他后来很是强硬地将银两塞到苏容手中,再回到自己的客房,将母亲抱上马车,与他二人辞行。
正要离开的时候,叶邵夕看见角落处的那两名黑衣人,也终于有了一丝动静。他们站起来,缓步走到柜台前,要去结账。
叶邵夕见状,心中登时有丝不好的预感,他离开,那二人竟也要跟着一齐离开,叶邵夕此时已能肯定,这二人的目标必是自己无疑!
他知道此地已不宜久留,便一抖缰绳驾了一声,也不待苏容再嘱咐一番,驾起马车便急急离去。
“刘公子——!等等!你我何日才能再见?!——”
苏容见状,连忙情急地追上去,冲着叶邵夕疾驰而去的背影大喊道。
然而,末了,叶邵夕终是未回她一句话,而她一个人张望的身影,也终被孤零零地淹没在飞起黄尘之中。
其实,叶邵夕并不是没有听见苏容对自己最后喊出的那句话,他只是故意不回答。
有道是送君千里终须一别,嘱君千句也终须一散。
他不是不能够明白苏容心底的好意,他也同样能够了解,这样仓皇一聚又匆匆一散,对两个一见如故便意气相投的友人来说,是多么的难以割舍。却原来,世人都是这样,曾经习惯了漂浮的他二人,不知从何时起,已经开始向往一种与人相知相聚的安定。
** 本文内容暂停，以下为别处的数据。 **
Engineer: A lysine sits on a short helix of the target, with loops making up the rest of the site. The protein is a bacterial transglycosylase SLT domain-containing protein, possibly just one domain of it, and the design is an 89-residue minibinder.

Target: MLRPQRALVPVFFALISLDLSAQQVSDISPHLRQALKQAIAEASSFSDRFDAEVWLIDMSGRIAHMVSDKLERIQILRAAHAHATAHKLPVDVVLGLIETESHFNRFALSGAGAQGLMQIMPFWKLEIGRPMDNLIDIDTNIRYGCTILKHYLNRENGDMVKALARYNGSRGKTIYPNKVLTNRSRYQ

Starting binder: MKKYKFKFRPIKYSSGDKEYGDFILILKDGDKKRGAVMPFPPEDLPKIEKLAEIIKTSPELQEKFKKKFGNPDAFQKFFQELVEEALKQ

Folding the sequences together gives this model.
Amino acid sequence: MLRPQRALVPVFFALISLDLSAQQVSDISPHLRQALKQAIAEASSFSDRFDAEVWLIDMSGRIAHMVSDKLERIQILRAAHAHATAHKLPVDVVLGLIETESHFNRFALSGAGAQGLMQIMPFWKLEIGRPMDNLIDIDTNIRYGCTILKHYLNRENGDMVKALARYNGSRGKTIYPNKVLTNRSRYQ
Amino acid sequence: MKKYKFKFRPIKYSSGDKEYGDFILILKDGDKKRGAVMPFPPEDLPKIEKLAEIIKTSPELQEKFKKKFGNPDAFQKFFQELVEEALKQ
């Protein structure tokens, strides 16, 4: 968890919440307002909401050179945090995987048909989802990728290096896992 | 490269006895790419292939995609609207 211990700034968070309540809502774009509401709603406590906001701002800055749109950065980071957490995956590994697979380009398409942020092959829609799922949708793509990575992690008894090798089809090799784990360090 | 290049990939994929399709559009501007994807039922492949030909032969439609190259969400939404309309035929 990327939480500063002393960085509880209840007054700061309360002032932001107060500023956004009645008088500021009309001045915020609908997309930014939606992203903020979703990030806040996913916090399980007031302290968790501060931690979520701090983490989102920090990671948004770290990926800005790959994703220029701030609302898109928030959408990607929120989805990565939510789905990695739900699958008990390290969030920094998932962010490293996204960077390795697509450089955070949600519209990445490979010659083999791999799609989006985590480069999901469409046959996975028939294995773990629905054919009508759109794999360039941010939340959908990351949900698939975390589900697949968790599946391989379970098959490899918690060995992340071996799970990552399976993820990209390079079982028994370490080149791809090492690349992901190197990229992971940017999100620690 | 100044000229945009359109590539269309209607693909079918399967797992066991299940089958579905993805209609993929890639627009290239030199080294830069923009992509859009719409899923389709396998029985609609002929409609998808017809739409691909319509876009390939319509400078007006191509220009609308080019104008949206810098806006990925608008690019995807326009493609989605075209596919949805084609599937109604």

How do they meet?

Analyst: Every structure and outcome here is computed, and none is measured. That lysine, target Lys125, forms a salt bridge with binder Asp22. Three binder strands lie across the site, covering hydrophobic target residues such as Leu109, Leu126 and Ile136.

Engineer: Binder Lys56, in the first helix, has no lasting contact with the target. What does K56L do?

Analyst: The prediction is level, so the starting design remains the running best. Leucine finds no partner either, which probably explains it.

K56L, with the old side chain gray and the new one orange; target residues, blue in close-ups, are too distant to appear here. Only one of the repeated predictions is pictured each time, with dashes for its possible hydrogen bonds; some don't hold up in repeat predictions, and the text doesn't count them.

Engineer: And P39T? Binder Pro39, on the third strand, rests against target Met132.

如此说来,世间真的有太多难以言说的奇缘偶遇,被放逐在茫茫红尘之中,当真是每一分都有相逢,每一刻都有离散。这样,有时候,伫立在摩肩接踵的人流中,能被一个人偶然记起,时而惦念,心底竟也会涌出如斯莫名的感动。
叶邵夕在心里对苏容说有缘再见,然而他却想不到,再见之日,却是在那样一个对他来说,宛如晴天霹雳的日子。他也从未想到,再见之日,竟然会来得如此仓促如此之快,让人始料未及。
白日里的晴安镇,风景,阳光,亦如其名,山光明媚,水色秀丽。这倒是不偏不倚地印证了古人的一首诗了——青云眉黛秋波敛,尽晴安,山明水秀柳枝绵。
说到这晴安镇,有一种特殊的柳树,春季不发,夏芽不抽,偏生要将最好的年华开在这又冷又寒的冬秋季节,也不知是为了什么。
其实这世上很多事都是没有原因不问结果的,正如这一树一树缠绵撩人的柳枝,正如那一道一道艳丽刺眼的阳光,无人过问为何它们只长在晴安照射于晴安,人们只要可以享受着这片刻的幸福,便已经知足。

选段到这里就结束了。